Instintivamente, Irene apreciava a simplicidade. Tinha visto muitas operações que, por se tornarem complexas em termos de pessoal e âmbito, nunca chegavam a arrancar. Rapp argumentara convincentemente que, caso fracassasse, seria apenas um homem com um passaporte estrangeiro que nunca poderia ser ligado a Langley. Hurley, o espião e instrutor empedernido, salientara que esse raciocínio só resultava se o matassem. Se o apanhassem com vida, falaria, como todos, e então a exposição a que ficariam sujeitos seria horrível. Contudo, aquela não era uma profissão isenta de riscos e, no final, Thomas Stansfield mostrara-se disposto a arriscar.
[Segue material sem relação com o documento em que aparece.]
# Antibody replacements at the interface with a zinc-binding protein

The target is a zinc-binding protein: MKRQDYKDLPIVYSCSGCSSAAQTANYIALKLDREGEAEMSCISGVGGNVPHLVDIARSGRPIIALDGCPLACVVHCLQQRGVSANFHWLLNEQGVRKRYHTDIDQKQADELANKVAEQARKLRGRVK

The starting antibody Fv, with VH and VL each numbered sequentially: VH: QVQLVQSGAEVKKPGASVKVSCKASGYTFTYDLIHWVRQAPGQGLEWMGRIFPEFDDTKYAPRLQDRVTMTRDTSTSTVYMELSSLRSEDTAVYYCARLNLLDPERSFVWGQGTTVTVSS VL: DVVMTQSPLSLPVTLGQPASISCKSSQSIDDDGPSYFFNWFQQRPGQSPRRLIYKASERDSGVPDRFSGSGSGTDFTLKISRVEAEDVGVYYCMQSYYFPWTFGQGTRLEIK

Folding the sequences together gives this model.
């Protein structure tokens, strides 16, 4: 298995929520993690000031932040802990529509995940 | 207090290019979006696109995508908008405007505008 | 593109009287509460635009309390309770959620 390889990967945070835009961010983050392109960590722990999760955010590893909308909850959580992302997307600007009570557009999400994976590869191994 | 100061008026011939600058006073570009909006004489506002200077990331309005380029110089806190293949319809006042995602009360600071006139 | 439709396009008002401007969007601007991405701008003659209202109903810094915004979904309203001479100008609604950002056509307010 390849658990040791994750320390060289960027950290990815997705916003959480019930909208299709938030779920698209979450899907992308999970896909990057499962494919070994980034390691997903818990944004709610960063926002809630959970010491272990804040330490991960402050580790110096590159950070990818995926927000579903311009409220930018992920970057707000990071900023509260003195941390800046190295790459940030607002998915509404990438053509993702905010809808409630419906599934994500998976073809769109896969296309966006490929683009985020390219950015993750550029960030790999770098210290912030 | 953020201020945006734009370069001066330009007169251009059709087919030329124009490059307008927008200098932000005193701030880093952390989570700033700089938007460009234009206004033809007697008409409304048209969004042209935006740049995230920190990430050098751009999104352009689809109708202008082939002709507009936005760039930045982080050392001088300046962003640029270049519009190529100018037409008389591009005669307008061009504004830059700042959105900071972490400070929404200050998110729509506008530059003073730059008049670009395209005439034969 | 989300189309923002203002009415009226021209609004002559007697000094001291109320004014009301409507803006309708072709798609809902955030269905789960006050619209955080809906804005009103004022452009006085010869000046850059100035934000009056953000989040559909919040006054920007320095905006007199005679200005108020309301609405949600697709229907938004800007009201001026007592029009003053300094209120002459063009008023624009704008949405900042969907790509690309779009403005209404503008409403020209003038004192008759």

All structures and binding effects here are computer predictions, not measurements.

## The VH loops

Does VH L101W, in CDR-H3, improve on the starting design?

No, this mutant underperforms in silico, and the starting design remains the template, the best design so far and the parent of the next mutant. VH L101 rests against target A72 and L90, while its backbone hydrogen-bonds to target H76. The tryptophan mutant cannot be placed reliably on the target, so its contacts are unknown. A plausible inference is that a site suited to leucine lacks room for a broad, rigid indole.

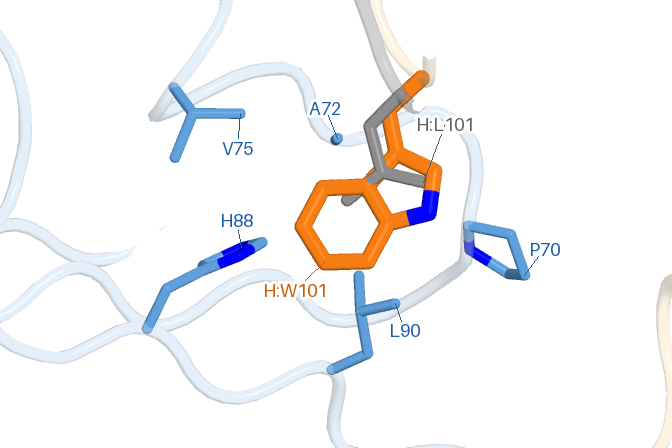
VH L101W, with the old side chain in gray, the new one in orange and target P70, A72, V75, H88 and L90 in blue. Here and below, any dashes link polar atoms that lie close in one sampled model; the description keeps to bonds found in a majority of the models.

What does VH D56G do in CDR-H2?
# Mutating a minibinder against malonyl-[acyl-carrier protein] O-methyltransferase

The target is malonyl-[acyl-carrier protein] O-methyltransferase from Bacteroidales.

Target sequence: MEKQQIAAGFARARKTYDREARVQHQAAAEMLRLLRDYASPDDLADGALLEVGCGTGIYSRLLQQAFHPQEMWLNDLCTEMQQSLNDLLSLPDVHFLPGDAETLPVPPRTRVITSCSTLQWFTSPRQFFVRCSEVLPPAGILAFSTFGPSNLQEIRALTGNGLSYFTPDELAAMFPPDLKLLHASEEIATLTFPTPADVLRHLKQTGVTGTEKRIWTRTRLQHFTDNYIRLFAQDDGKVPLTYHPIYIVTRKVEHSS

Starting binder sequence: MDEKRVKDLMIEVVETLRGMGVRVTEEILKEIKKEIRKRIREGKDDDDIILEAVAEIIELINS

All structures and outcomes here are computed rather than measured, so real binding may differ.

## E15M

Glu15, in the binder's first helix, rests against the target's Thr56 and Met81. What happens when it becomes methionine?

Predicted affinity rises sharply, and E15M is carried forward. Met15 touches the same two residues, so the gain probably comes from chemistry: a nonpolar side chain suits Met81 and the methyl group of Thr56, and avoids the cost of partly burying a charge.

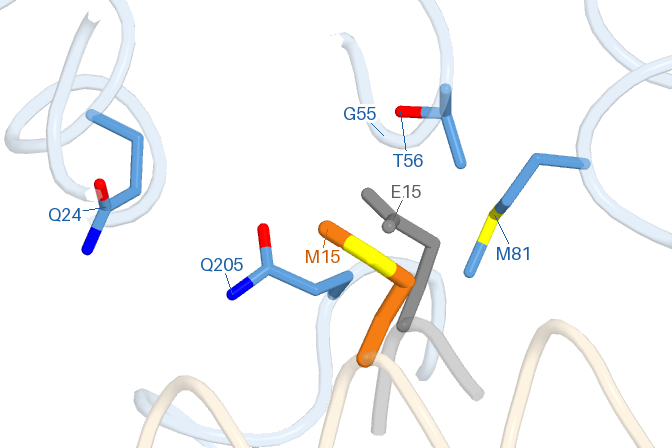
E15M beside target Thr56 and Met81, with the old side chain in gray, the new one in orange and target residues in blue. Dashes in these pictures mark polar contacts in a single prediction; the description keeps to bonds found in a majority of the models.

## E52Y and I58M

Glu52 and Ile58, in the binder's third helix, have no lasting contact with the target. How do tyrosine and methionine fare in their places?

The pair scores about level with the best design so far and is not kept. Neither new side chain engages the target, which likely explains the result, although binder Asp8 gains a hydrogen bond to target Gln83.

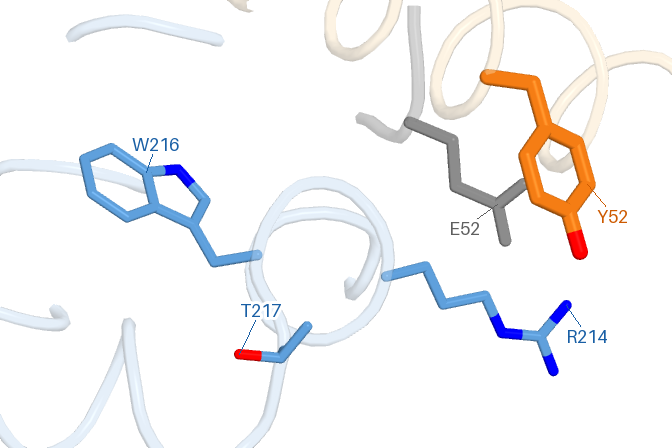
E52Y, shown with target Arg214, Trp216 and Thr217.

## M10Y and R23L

O jovem operacional revelara-se muito engenhoso e Stansfield já tinha riscado vários nomes da sua lista de terroristas mais procurados.

Todavia, aquela missão era diferente. O que estava em causa era consideravelmente mais importante. Uma coisa era quando Rapp andava à socapa nalgum país em vias de desenvolvimento a praticar o seu ofício, mas, naquele preciso momento, o agente estava prestes a fazer algo muito ilegal e não autorizado num país onde não poderia dar-se ao luxo de cometer o mínimo erro.

Irene estava de tal forma concentrada que não ouviu a pergunta do homem sentado à secretária. Passou para trás da orelha uma madeixa do cabelo acobreado que lhe dava pelos ombros e disse:

— Desculpe?

O Dr. Lewis tinha passado os últimos minutos a observá-la. Irene era uma profissional complexa, confiante e extremamente reservada. Tinha-se tornado uma obsessão profissional para Lewis perceber o que a movia.

— Está preocupada com ele.

O rosto de Irene Kennedy manteve a neutralidade, apesar ter ficado irritada por o colega lhe adivinhar os pensamentos.

— Com quem?

— Sabe com quem — replicou o Dr. Lewis, cujos olhos azul-claros a instavam a falar.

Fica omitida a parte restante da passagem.